▶ **Saved entries**:

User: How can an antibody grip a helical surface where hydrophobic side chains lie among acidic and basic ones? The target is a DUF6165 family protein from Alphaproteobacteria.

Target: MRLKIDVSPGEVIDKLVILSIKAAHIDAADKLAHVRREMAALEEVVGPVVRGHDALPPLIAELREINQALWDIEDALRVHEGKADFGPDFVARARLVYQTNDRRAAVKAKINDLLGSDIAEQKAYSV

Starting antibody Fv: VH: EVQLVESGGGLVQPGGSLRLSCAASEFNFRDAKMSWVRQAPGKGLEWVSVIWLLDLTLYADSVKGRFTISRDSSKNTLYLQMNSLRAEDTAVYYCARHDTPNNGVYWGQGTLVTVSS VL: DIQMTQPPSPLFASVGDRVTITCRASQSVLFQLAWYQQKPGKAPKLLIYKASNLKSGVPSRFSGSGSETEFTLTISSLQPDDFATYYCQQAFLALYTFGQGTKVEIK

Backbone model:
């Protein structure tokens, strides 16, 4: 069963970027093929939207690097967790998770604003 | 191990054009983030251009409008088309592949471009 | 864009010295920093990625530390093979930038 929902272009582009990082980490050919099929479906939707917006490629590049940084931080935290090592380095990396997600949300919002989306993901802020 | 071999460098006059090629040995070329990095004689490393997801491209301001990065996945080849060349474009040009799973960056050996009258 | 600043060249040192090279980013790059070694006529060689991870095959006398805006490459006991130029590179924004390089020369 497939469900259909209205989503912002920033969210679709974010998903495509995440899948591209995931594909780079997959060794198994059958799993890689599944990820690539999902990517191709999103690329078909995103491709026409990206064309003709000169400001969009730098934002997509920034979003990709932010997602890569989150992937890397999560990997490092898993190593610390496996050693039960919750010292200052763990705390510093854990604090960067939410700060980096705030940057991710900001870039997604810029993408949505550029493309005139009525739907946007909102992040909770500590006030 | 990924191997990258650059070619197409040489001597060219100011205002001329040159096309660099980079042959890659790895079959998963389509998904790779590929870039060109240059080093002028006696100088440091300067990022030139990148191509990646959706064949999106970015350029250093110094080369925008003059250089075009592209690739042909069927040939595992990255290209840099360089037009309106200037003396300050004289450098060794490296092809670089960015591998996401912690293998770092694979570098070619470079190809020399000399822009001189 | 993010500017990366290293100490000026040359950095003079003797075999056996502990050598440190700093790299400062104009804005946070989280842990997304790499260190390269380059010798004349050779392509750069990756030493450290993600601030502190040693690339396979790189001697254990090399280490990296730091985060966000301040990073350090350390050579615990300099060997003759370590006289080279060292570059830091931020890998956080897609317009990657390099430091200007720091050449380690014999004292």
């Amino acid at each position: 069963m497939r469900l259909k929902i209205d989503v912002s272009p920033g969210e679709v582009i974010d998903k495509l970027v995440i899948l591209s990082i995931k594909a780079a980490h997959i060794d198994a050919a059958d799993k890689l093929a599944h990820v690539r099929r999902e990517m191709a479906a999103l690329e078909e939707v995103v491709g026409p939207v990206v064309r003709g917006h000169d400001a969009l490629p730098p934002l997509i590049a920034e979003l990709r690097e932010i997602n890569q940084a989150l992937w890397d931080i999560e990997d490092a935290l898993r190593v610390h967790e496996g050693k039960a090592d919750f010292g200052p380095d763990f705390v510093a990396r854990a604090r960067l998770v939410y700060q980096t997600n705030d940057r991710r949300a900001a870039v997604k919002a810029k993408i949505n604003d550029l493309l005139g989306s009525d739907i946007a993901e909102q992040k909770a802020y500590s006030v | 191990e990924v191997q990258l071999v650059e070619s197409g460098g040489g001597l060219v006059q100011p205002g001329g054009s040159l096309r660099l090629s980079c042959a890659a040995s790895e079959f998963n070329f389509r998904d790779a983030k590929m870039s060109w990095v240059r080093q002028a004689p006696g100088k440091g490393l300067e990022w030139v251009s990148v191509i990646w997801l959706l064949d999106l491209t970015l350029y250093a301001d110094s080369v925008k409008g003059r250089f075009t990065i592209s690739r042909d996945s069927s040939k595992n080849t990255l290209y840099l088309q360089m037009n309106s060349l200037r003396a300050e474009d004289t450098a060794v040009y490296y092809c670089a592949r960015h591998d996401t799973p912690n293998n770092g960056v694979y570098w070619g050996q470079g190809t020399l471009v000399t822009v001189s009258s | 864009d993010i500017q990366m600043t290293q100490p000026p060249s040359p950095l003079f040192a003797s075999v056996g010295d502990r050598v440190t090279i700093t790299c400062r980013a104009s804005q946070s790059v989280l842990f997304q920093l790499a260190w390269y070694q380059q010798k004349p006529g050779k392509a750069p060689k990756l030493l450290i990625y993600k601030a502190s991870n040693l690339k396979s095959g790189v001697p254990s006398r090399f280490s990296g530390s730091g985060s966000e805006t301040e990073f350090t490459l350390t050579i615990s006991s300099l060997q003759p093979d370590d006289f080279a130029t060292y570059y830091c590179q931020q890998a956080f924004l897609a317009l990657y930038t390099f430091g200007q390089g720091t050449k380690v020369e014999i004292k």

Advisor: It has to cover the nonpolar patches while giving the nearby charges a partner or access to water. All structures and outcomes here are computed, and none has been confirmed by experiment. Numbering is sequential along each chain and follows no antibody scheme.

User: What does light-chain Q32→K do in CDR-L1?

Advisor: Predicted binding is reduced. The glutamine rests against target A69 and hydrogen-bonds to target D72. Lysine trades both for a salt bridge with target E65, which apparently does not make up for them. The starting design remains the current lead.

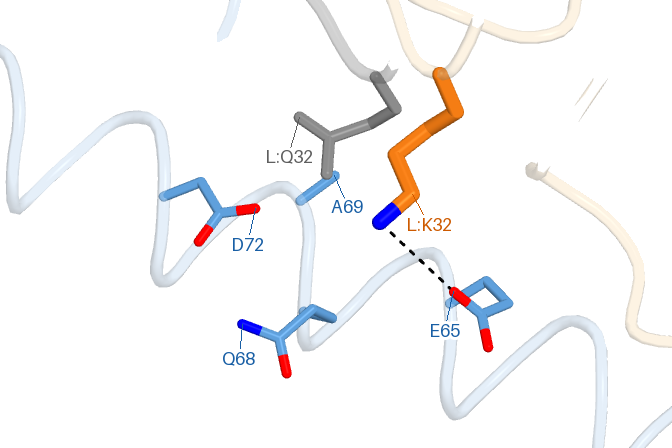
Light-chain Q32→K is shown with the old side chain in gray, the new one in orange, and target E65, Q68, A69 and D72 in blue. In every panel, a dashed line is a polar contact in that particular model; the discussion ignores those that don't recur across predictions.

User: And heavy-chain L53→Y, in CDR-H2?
--
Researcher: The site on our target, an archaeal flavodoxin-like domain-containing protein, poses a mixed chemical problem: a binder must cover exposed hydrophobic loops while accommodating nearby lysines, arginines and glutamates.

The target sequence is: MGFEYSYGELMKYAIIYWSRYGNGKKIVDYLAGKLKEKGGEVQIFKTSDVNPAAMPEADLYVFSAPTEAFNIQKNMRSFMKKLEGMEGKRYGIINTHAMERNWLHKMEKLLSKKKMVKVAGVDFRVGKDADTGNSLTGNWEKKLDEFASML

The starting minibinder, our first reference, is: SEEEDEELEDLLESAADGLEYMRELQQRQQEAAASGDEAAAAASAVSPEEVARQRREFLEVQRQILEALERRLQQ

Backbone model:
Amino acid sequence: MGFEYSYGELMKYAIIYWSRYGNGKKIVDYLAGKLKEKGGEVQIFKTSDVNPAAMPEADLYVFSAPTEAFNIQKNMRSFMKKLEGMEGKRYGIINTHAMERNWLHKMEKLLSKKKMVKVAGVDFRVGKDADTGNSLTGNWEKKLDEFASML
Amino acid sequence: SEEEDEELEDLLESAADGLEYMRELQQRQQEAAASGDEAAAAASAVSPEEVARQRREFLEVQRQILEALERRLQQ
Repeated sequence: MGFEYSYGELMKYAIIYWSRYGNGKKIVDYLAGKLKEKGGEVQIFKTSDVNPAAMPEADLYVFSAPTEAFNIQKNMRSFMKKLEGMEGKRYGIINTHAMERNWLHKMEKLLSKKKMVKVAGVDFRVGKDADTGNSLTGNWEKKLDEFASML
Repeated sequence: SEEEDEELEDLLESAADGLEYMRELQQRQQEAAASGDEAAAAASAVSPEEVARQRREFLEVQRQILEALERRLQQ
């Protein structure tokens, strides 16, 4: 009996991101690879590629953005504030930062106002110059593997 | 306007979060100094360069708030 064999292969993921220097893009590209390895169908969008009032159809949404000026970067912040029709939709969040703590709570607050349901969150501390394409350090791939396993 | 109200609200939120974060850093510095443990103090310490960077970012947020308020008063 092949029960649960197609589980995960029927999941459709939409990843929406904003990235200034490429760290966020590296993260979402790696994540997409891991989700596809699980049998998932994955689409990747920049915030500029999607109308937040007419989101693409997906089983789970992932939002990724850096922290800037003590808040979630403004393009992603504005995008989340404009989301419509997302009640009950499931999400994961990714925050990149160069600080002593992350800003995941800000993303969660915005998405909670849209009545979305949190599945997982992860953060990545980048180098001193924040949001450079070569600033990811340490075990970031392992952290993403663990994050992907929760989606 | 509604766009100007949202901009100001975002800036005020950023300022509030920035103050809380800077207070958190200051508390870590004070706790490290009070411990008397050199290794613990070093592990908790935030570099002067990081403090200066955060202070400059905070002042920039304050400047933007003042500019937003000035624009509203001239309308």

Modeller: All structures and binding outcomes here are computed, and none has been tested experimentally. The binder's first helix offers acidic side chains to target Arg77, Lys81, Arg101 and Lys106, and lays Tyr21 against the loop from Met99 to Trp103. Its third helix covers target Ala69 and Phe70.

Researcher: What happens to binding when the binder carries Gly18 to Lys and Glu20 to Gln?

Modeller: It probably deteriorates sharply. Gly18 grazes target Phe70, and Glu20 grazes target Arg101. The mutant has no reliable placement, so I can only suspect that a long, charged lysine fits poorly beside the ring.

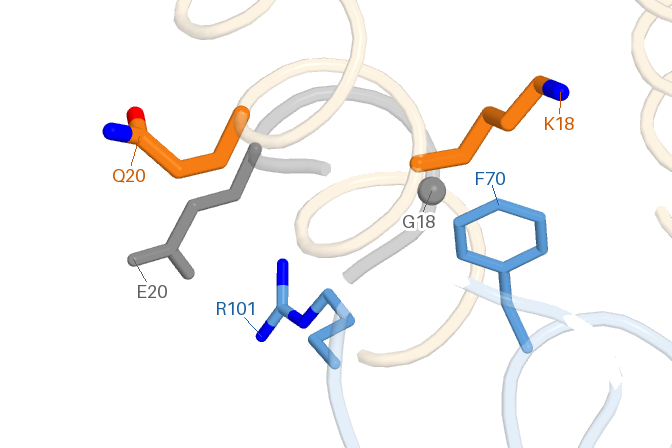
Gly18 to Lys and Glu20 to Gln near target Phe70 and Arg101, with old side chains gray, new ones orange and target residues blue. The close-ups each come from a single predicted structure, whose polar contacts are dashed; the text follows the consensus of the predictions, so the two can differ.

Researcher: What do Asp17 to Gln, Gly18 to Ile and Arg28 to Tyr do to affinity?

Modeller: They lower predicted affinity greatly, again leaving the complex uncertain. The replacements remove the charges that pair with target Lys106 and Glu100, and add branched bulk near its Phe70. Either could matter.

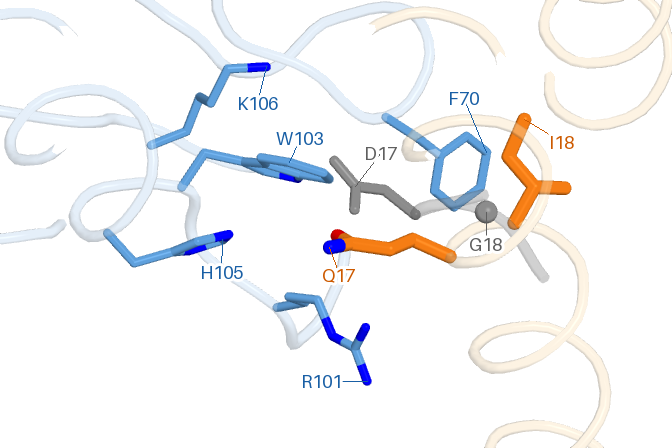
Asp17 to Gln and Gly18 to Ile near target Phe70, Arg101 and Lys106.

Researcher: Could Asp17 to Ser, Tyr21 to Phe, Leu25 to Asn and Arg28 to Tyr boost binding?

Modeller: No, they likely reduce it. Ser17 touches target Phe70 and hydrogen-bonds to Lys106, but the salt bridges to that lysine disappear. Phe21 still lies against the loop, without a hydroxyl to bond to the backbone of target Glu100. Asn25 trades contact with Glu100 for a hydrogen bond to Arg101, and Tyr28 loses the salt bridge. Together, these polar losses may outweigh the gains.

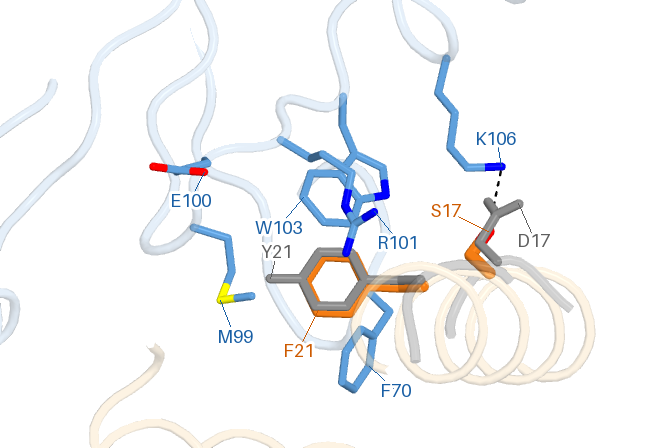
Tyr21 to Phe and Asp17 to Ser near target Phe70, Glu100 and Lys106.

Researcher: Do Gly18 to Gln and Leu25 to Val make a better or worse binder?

▶ **Assignment**: Check each line above for the word "predictions" and copy every line that has it.

▶ **Result of this exercise**:
Light-chain Q32→K is shown with the old side chain in gray, the new one in orange, and target E65, Q68, A69 and D72 in blue. In every panel, a dashed line is a polar contact in that particular model; the discussion ignores those that don't recur across predictions.
Gly18 to Lys and Glu20 to Gln near target Phe70 and Arg101, with old side chains gray, new ones orange and target residues blue. The close-ups each come from a single predicted structure, whose polar contacts are dashed; the text follows the consensus of the predictions, so the two can differ.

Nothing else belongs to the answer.